Additionally, as Green Philly reported in September 2020, trucks lack onboard GPS. Routes are assigned by paper spreadsheet, making it virtually impossible to adapt to changing waste patterns in a timely manner. This leads to crises such as the one Philadelphia experienced in the summer of 2020, when the pandemic caused waste volumes to increase and caught a flat-footed Streets Department unable to collect the trash and recycling—in some neighborhoods, for over a month.
Finally, a chronically understaffed Recycling Office with no planning capacity makes it impossible for the City to simply keep up with recycling, let alone innovate to mitigate future crises. Over the past two decades, the Recycling Office has averaged 1-2 personnel (and sometimes zero) for a city of 1.5 million people. For comparison, San Antonio, which is comparably sized, boasted a recycling staff of twenty-two pre-pandemic. It’s no wonder that Philadelphia’s recycling system is broken when, at times, there is literally no one there to manage it.
The Market
Let’s say that, somehow, recyclable materials do make it through the material recovery facility that the City contracts with. There’s no guarantee that these materials are actually recycled. At its heart, recycling is an economic system. Recycled materials are commodities, and the prices for those commodities fluctuate due to market conditions and good old supply and demand. If markets find a use for recycled materials (such as in the cases of aluminum, cardboard, and plastics #1 and #2), and they’re worth an attractive price, then they get recycled. If the markets don’t work in a recycled material’s favor, then it gets scrapped.
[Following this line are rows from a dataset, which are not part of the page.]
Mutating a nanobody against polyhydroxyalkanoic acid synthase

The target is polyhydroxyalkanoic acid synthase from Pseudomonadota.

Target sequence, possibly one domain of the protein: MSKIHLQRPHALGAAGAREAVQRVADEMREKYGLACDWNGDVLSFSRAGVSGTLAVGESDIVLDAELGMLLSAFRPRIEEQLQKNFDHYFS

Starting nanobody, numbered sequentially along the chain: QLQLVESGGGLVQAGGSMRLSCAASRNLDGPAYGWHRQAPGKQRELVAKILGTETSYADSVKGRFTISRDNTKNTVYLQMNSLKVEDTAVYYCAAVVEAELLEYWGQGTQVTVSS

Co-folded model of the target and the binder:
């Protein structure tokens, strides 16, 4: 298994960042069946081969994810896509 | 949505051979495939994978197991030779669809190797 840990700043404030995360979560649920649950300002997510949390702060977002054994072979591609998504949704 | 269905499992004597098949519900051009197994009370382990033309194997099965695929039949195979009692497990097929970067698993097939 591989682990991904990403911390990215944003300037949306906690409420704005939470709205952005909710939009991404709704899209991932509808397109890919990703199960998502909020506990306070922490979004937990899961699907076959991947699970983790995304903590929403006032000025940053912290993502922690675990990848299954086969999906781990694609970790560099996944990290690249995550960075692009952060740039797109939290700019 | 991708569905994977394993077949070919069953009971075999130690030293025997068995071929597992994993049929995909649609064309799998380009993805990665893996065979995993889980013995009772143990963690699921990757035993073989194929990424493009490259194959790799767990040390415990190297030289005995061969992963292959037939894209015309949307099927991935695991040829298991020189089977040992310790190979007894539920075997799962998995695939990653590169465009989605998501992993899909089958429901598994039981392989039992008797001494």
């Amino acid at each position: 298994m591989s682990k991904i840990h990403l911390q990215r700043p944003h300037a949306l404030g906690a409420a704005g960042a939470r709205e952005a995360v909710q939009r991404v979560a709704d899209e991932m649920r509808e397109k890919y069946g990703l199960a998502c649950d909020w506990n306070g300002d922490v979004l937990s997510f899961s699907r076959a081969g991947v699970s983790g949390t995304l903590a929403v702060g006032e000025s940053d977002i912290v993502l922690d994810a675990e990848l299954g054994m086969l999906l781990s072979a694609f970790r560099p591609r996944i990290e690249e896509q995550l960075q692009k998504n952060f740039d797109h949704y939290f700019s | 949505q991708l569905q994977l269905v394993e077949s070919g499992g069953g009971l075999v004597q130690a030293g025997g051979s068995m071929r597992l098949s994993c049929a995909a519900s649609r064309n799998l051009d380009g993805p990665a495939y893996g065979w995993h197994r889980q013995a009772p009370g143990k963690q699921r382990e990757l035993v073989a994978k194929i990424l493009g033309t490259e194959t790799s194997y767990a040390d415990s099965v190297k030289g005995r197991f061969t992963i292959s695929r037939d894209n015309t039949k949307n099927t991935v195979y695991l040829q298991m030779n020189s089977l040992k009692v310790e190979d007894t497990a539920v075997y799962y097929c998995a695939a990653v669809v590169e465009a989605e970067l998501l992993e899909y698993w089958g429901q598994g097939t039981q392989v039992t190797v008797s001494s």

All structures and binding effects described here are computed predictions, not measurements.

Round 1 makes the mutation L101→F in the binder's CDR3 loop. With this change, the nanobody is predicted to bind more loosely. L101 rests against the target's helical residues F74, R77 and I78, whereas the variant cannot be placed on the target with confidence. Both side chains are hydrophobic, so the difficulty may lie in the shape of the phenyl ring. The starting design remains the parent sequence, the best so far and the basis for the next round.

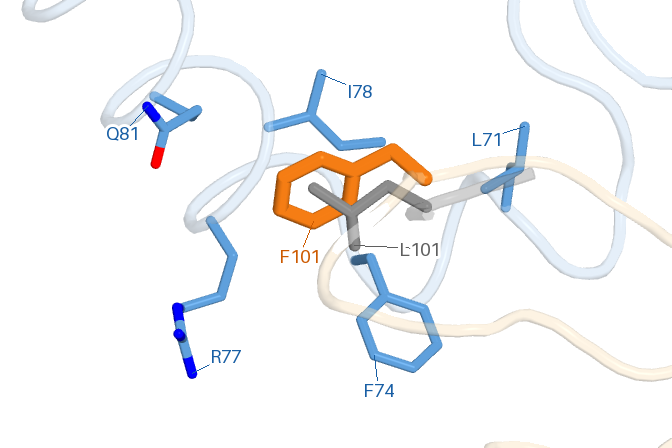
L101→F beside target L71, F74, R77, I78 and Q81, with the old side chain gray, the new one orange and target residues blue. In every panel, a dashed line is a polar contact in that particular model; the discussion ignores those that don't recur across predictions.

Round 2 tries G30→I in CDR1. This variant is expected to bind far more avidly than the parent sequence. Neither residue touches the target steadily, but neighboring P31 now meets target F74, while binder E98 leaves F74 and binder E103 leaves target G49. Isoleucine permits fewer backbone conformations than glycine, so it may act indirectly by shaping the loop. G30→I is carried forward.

Going back to pre-2018, when most of Philadelphia’s recycling was headed for China, only about 9% of the plastic produced was actually recycled, according to PBS Frontline. Our current system is run by vertically-integrated waste management companies that also own landfills and incinerators, and they don’t make money by finding real value for the material. They make money by collecting as much material as they can for a hefty tipping fee and finding the cheapest place possible to send the material.
The Solution
With Philadelphia’s broken process and market conditions, it’s quite apparent that the solution doesn’t exist in the current system. What’s needed is a system where the producer and consumer can work in an interdependent and mutually beneficial way. It’s a system where the consumer efficiently uses single materials and sends them back to the producer for reuse or recycling rather than throwing them in a catch-all bin, even a “recycling bin.” And what’s also needed are infrastructure and economically viable markets for the reuse and recycling of these materials.
We can fix this.
But the businesses in this marketplace can’t do it alone. Imagine if we were able to take even ten percent of the $45 million Philadelphia city government spends each year on trash and recycling and shifted that money to businesses operating with circular principles. That would be $4.5 million invested in circular businesses and our burgeoning circular economy.